:: TASK DESCRIPTION ::
Sort through the material below and copy each line with "large".

:: AVAILABLE DATA ::
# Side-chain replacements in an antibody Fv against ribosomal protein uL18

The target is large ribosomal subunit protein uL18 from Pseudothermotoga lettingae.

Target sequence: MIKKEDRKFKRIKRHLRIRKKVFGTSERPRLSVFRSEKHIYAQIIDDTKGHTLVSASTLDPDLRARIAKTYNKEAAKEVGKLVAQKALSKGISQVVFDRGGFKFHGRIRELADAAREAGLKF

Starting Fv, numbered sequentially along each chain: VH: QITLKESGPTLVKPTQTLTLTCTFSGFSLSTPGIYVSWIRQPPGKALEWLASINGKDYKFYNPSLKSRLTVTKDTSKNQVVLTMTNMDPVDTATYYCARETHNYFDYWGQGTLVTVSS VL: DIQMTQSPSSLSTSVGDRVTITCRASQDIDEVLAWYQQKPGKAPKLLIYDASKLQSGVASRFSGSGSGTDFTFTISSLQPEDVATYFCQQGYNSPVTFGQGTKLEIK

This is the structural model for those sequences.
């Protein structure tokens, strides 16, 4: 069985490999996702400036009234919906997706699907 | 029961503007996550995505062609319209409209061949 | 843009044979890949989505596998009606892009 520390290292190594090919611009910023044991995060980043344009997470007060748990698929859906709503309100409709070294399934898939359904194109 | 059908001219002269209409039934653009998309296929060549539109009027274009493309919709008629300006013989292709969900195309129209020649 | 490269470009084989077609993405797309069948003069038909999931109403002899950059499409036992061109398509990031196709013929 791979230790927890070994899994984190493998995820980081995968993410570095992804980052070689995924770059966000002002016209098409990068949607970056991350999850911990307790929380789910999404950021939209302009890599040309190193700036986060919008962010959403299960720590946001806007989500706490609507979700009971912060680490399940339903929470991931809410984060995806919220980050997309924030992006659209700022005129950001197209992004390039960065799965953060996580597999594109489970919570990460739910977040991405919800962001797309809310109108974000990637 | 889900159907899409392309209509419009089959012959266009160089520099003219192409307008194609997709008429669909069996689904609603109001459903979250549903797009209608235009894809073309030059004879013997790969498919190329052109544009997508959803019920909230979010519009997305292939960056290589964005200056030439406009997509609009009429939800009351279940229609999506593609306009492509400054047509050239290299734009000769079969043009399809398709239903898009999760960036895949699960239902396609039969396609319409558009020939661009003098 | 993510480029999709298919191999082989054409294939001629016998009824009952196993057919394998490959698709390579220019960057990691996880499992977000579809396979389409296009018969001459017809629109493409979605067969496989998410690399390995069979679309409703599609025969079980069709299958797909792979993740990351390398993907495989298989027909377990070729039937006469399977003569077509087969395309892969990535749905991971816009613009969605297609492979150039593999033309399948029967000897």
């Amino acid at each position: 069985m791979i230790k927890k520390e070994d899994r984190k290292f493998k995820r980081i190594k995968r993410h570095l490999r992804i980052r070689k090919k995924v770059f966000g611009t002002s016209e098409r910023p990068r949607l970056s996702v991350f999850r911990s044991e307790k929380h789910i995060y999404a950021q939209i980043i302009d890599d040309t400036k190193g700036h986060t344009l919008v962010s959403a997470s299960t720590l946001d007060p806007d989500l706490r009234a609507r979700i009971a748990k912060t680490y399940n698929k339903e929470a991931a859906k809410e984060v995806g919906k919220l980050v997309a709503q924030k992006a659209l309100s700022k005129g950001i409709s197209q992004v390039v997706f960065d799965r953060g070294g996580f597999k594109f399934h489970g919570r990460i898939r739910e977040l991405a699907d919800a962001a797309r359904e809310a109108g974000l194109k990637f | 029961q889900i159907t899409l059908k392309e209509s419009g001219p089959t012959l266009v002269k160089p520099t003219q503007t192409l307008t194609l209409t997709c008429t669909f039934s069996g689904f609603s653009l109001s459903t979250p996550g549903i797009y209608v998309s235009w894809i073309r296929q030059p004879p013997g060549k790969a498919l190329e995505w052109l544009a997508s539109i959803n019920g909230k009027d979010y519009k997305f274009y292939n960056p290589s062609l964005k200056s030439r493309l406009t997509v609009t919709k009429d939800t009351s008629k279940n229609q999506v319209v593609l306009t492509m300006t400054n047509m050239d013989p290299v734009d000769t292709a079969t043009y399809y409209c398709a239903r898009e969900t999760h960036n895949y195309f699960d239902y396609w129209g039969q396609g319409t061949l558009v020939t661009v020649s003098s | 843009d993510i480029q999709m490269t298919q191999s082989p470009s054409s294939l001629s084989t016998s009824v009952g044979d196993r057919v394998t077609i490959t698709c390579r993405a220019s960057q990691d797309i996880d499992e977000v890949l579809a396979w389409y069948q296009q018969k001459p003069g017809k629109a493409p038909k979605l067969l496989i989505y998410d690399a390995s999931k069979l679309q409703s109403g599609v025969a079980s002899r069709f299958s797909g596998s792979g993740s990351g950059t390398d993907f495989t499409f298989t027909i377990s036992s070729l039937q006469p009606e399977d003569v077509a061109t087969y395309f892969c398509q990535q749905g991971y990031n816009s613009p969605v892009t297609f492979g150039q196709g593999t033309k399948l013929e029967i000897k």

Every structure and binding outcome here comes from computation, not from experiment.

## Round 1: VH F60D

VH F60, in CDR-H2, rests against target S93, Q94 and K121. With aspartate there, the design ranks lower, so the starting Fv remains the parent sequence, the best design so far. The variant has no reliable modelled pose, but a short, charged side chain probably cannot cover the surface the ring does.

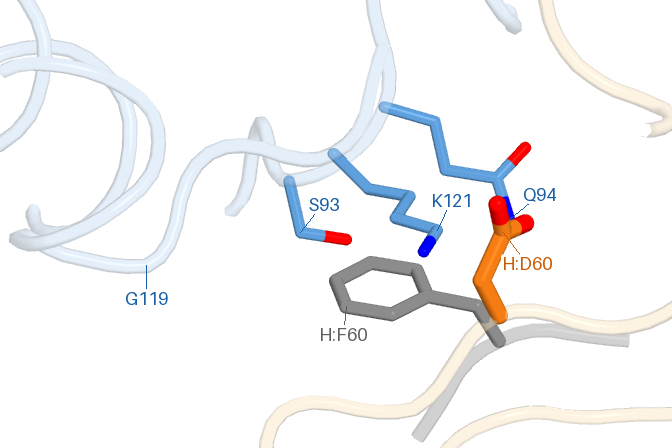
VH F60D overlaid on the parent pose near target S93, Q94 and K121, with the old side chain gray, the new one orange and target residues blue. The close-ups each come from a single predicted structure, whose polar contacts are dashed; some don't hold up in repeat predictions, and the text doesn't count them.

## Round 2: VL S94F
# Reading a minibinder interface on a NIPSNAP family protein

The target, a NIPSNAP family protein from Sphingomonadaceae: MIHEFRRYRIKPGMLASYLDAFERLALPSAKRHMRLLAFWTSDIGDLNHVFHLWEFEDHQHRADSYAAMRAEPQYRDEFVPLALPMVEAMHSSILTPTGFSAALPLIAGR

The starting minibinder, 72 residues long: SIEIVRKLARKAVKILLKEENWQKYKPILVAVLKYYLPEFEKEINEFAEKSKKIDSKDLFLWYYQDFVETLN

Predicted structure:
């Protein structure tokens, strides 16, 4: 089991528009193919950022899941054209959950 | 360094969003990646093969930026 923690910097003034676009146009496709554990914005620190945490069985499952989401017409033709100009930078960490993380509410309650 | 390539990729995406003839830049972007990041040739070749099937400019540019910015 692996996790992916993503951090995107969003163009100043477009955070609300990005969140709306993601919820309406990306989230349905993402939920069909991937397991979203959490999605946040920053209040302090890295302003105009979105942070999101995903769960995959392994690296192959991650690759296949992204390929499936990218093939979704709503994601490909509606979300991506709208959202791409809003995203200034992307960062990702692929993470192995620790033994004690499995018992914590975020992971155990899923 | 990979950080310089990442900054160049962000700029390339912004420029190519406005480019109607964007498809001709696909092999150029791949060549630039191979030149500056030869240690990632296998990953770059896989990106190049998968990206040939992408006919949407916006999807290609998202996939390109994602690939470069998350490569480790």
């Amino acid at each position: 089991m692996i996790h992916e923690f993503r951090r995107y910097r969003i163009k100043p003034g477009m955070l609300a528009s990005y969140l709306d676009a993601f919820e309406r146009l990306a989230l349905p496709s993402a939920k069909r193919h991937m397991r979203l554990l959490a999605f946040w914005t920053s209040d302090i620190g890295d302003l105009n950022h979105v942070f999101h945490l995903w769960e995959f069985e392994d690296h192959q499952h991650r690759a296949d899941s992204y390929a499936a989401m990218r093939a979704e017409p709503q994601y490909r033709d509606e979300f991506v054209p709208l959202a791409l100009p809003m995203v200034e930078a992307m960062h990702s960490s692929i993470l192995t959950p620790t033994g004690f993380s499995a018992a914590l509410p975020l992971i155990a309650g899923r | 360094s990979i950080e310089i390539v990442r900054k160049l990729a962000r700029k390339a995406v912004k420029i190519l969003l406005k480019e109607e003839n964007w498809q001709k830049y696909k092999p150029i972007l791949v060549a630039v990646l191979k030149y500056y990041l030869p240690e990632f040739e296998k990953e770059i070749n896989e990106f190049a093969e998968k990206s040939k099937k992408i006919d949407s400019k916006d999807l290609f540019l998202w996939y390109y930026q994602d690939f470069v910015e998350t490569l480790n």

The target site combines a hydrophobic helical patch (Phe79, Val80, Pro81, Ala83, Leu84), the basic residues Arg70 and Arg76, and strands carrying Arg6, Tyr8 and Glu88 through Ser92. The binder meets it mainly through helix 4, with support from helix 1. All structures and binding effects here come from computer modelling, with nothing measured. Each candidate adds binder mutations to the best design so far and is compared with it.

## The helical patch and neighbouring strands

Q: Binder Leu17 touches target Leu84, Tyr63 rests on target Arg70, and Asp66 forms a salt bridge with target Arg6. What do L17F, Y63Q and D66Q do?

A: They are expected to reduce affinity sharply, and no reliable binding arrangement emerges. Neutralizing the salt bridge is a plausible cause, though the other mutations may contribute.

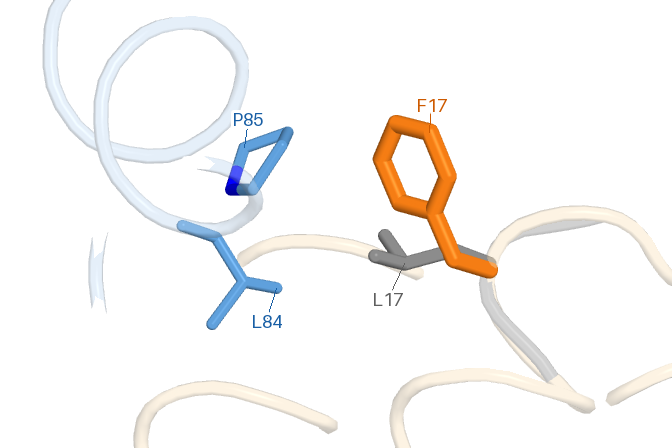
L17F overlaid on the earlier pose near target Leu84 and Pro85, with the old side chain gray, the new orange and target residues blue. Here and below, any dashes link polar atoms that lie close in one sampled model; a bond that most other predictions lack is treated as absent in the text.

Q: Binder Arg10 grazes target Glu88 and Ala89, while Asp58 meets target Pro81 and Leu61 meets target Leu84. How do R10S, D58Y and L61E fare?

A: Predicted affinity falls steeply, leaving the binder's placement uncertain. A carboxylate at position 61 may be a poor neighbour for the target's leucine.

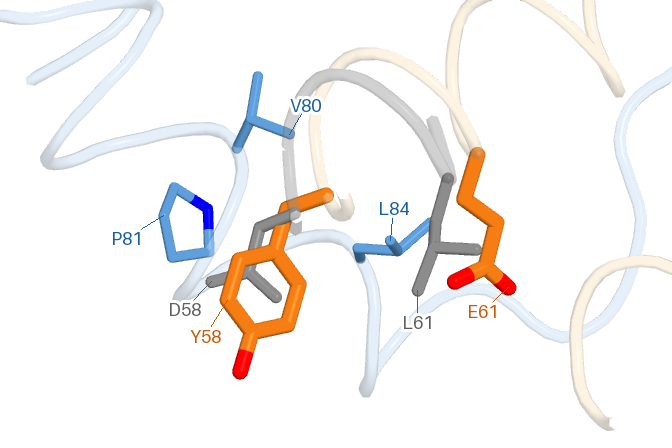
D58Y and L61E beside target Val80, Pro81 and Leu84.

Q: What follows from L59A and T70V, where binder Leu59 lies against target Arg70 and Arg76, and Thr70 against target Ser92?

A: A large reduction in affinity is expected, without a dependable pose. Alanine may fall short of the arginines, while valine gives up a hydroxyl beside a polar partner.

:: EXERCISE RESPONSE ::
The target is large ribosomal subunit protein uL18 from Pseudothermotoga lettingae.
A: A large reduction in affinity is expected, without a dependable pose. Alanine may fall short of the arginines, while valine gives up a hydroxyl beside a polar partner.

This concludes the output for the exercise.